Les données ont aussi indiqué que le fait de compléter des activités analogues à celles du DUT par des outils supplémentaires (p. ex. instruments économiques, règlements) améliorerait la rentabilité d’un tel programme, surtout à la lumière de son but de réduction des émissions. Les défis uniques à relever pour faire passer les Canadiens de la sensibilisation à des interventions de réduction des émissions de GES, les leçons tirées d’initiatives analogues de changement du comportement dans le domaine de la lutte contre le tabagisme et les recommandations courantes de l’OCDE sur l’utilisation plus généralisée des instruments économiques, de concert avec d’autres instruments (p. ex. l’éducation du public, les règlements) ont été d’autres raisons invoquées en appui au besoin de recourir à des outils supplémentaires pour améliorer la rentabilité.

Conclusions et leçons apprises

Compte tenu de ces constatations, l’évaluation a conclu qu’afin de réaliser des réductions des émissions de GES, les programmes nationaux de sensibilisation du public (SP) comme le DUT doivent être complétés par des outils supplémentaires (p. ex. des instruments économiques, des règlements) pour aider les Canadiens à réduire les émissions de GES qu’ils produisent. En choisissant de tels outils à l’avenir, on devrait examiner attentivement, par exemple, comment ils pourraient : accroître la portée auprès du public cible, stimuler la demande de nouveaux produits de réduction des émissions de GES, et créer des synergies avec les initiatives pertinentes, incluant celles utilisées et élaborées à l’échelon provincial et territorial.

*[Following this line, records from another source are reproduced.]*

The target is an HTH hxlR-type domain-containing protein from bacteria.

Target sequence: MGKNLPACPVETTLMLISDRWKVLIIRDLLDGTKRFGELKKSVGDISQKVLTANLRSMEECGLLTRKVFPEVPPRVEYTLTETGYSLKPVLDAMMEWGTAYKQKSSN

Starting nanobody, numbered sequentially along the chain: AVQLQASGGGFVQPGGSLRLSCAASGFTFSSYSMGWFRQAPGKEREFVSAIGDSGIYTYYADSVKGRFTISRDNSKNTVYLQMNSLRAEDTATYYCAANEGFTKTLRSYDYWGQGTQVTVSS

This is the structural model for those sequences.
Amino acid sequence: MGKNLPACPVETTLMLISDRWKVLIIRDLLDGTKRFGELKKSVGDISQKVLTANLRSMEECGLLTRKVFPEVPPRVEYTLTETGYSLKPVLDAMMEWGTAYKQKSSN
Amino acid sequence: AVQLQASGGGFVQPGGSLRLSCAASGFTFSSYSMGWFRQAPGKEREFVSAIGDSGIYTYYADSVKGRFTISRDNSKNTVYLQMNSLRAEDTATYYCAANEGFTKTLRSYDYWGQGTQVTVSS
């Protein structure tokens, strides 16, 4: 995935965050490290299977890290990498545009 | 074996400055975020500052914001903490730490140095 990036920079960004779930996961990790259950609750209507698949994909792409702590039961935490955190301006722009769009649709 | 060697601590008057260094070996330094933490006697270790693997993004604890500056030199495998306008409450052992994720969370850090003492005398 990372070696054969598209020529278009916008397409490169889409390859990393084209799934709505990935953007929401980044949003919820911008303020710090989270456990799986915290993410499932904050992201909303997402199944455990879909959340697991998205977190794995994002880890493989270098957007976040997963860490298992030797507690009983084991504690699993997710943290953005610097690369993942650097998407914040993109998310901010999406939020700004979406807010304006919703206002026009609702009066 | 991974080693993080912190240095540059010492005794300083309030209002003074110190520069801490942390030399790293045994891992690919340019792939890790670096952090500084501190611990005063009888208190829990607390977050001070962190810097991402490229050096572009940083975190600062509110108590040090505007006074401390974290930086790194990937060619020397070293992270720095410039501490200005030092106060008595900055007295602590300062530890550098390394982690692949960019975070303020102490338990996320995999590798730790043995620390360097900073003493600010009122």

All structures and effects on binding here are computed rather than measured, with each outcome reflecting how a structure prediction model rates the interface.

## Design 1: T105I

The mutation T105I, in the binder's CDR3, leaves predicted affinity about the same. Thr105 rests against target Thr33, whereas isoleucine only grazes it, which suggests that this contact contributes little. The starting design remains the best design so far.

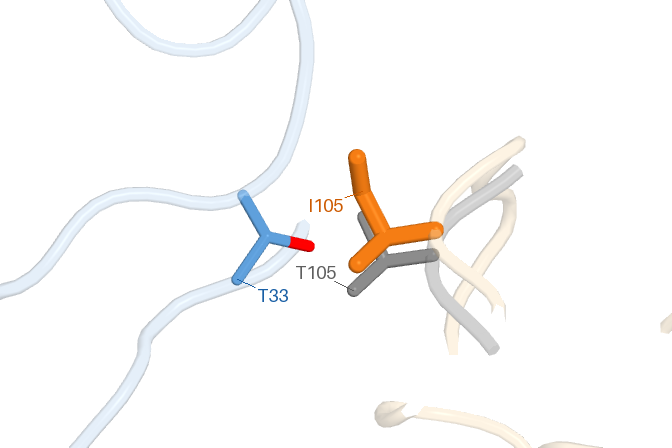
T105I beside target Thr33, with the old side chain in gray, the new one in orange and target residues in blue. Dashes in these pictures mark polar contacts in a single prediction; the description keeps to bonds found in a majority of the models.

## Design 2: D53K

En outre, il faudrait diffuser des messages cohérents et intégrés étant donné l’existence d’autres initiatives connexes, notamment à l’échelon provincial et territorial. À cette fin, les messages nationaux d’éducation publique concernant les changements climatiques devraient tenir davantage compte d’autres importants facteurs de motivation (p. ex. les économies d’énergie et d’argent, l’environnement en général) qui sous-tendent de nombreuses entreprises connexes.

Réponse de la gestion

Les apprentissages de cette évaluation seront pris en compte dans la conception de tout programme futur pertinent.


 



[1]Des évaluations de deux autres programmes de lutte contre les changements climatiques, à savoir le Projet pilote d’élimination et de réduction des émissions et d’apprentissage (PPEREA) et l’Enveloppe des nouvelles possibilités (ENP), ont aussi été réalisées. Les trois programmes relatifs aux changements climatiques ont été retenus à des fins d’évaluation en raison du rôle de premier plan qu’a joué Environnement Canada (EC) dans leur élaboration et leur mise en œuvre générales, de leur contribution à la poursuite par le Ministère de ses priorités plus générales, c’est-à-dire favoriser une collaboration intergouvernementale, permettre une saine prise de décisions et habiliter les citoyens à prendre des décisions éclairées et de la nécessité de répondre à des questions et des risques spécifiques aux programmes.